Southwest, which accounted for more than half of BWI's traffic last year, is looking toward Europe itself. In June Southwest boss Gary C. Kelly said the company might offer "code-sharing" (booking passengers on multiple airlines with one transaction) to Europe in a few years.
Open Skies will allow code-sharing on British Airways' London-Baltimore route, BWI's only European offering. That could generate new BWI traffic, says John Byerly, who negotiated the Open Skies deal for the State Department. AirTran, BWI's No. 2 airline, recently upgraded its computers for international code sharing.
Problem: Planes for new trans-Atlantic routes are hard to come by. Ryanair and Southwest fly Boeing 737s, which generally can't hop the pond. Asian airlines have largely locked up Boeing's and Airbus' production of transoceanic planes through 2014 or so, says Walsh.
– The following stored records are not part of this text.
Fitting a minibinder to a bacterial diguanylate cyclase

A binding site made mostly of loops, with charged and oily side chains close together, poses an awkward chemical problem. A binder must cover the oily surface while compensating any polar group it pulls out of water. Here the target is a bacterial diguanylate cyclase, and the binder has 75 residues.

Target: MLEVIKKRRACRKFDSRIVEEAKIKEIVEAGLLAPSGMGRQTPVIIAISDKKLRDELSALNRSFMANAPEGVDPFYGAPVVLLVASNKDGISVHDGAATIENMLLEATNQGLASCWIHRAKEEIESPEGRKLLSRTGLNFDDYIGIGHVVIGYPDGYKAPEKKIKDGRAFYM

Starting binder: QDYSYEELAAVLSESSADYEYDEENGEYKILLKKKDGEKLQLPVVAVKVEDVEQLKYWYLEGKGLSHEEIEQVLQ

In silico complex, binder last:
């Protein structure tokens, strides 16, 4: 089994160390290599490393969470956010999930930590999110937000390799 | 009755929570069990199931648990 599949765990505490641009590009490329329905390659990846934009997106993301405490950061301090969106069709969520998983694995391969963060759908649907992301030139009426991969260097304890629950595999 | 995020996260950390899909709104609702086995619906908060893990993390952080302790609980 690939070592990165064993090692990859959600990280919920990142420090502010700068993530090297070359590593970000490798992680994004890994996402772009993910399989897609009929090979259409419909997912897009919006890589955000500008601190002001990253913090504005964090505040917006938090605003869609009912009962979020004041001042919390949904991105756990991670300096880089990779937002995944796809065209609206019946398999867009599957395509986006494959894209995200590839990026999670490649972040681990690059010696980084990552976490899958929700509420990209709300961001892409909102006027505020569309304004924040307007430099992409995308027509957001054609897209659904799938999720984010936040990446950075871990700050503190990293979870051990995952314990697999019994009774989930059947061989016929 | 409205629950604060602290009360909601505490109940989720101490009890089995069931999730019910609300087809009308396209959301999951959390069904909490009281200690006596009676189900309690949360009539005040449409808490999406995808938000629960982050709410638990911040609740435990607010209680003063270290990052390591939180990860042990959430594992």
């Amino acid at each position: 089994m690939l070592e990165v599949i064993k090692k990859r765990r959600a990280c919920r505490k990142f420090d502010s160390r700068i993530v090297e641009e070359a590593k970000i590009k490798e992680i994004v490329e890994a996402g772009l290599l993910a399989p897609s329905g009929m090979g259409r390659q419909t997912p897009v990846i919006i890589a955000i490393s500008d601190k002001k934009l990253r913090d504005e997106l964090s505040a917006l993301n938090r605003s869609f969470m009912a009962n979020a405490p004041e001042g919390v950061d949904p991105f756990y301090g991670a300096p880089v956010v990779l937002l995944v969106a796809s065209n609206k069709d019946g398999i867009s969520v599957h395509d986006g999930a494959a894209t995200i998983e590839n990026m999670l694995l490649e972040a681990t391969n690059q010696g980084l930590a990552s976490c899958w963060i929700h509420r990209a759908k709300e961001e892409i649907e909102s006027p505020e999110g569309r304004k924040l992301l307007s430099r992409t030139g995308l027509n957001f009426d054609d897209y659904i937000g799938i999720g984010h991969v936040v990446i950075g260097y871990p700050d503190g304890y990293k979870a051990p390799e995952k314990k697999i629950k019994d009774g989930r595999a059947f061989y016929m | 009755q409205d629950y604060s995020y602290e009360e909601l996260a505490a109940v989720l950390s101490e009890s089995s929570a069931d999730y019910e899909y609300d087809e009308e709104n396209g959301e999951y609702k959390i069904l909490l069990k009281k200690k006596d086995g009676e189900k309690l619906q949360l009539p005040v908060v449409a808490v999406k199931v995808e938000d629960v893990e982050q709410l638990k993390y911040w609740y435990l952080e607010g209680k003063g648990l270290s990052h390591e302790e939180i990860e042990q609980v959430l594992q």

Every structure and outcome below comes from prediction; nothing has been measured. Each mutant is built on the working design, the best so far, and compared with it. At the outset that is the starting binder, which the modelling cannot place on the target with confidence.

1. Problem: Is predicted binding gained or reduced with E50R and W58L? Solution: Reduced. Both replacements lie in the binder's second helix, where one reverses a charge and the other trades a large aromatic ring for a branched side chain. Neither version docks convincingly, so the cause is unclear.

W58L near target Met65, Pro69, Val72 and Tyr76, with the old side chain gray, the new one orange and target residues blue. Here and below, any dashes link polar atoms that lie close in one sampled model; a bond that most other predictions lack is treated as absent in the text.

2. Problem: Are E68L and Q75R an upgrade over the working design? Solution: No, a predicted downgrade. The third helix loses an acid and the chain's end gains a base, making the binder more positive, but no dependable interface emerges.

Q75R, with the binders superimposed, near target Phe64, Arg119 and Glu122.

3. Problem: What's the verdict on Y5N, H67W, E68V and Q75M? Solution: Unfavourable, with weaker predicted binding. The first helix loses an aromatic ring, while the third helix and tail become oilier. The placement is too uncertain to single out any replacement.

Even if he could get them, Kelly has characterized a trans-Atlantic venture with Southwest planes as "higher-risk and therefore perhaps a little further out." Ryanair tried to solve the long-haul plane shortage by bidding for Aer Lingus, in which it already owns a minority stake. But regulators blocked a deal. (Aer Lingus dumped BWI for Dulles.)
Existing trans-Atlantic carriers are already locked in with U.S. partners, and those partners don't use BWI. A boost in demand for European travel might make BWI more attractive, but at the moment the opposite is happening. High fuel prices have made any travel expensive, and the cheap dollar makes Europe even more expensive when you get there.
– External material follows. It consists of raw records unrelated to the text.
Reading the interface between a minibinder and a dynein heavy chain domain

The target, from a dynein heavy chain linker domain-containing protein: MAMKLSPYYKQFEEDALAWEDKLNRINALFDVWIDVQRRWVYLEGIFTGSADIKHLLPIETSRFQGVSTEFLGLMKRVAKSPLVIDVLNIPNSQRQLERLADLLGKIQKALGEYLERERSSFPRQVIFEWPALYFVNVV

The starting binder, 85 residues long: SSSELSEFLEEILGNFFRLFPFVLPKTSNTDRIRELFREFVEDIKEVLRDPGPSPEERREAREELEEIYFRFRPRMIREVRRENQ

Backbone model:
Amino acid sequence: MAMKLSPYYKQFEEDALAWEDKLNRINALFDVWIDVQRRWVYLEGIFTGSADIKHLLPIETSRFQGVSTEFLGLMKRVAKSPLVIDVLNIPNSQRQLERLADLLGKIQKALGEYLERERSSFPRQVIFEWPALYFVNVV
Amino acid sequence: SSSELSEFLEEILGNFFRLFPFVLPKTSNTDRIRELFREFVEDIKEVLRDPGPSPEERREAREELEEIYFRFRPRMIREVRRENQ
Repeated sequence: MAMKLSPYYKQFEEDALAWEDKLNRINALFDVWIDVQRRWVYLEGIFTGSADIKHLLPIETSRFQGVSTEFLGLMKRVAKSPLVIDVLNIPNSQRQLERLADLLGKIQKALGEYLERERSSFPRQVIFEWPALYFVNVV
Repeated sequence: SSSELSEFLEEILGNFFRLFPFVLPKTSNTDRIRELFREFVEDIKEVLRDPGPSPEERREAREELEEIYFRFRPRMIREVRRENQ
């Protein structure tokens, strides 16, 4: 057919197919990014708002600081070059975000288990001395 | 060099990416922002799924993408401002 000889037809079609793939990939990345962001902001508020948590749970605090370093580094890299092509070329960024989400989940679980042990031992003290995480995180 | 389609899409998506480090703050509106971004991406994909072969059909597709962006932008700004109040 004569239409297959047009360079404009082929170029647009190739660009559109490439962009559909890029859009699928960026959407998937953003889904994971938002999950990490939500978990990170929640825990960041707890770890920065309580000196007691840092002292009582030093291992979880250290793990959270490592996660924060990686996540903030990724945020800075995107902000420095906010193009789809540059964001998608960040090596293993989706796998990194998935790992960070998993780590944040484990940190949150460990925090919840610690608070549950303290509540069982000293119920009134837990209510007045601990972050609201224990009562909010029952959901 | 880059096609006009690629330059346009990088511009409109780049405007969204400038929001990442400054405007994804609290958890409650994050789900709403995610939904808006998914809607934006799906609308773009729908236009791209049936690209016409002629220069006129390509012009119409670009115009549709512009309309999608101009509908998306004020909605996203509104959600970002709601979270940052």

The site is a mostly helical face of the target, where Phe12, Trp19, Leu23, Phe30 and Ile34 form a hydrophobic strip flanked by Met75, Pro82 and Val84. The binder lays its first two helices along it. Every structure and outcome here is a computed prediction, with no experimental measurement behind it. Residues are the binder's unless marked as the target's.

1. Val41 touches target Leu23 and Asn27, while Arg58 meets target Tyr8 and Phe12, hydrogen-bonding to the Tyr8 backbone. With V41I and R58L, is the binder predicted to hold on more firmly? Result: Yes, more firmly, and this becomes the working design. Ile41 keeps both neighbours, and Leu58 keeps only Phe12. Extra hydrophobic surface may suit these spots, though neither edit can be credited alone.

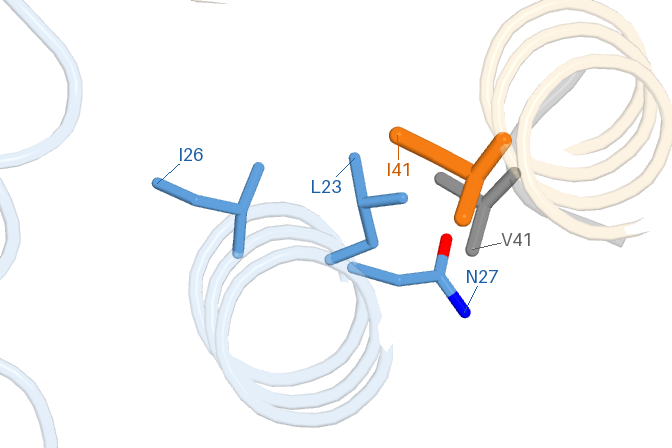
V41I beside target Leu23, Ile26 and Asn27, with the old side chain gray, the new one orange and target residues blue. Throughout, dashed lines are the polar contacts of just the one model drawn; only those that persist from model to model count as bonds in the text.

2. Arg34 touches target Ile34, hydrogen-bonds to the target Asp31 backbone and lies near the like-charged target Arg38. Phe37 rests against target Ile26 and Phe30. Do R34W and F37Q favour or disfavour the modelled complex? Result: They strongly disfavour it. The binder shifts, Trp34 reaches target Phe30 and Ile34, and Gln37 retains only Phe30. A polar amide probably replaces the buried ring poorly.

A true open-skies treaty - the kind that allows European airlines to buy U.S. carriers and rejigger the whole system - is years or decades away. Even if international travel doubles from current levels, Dulles will always be a formidable BWI competitor because it has practically limitless room to expand.
"I think there are possibilities" for international growth at BWI, says diplomat Byerly, who lives in Bolton Hill and would probably like nothing better than to pop over to the local airport for his next transoceanic flight.
Legally, the Open Skies agreement allows you to fly straight from BWI to Paris or Athens, Greece. Practically, Byerly and most other European travelers will be taking the endless, dismal trip to Dulles for the foreseeable future.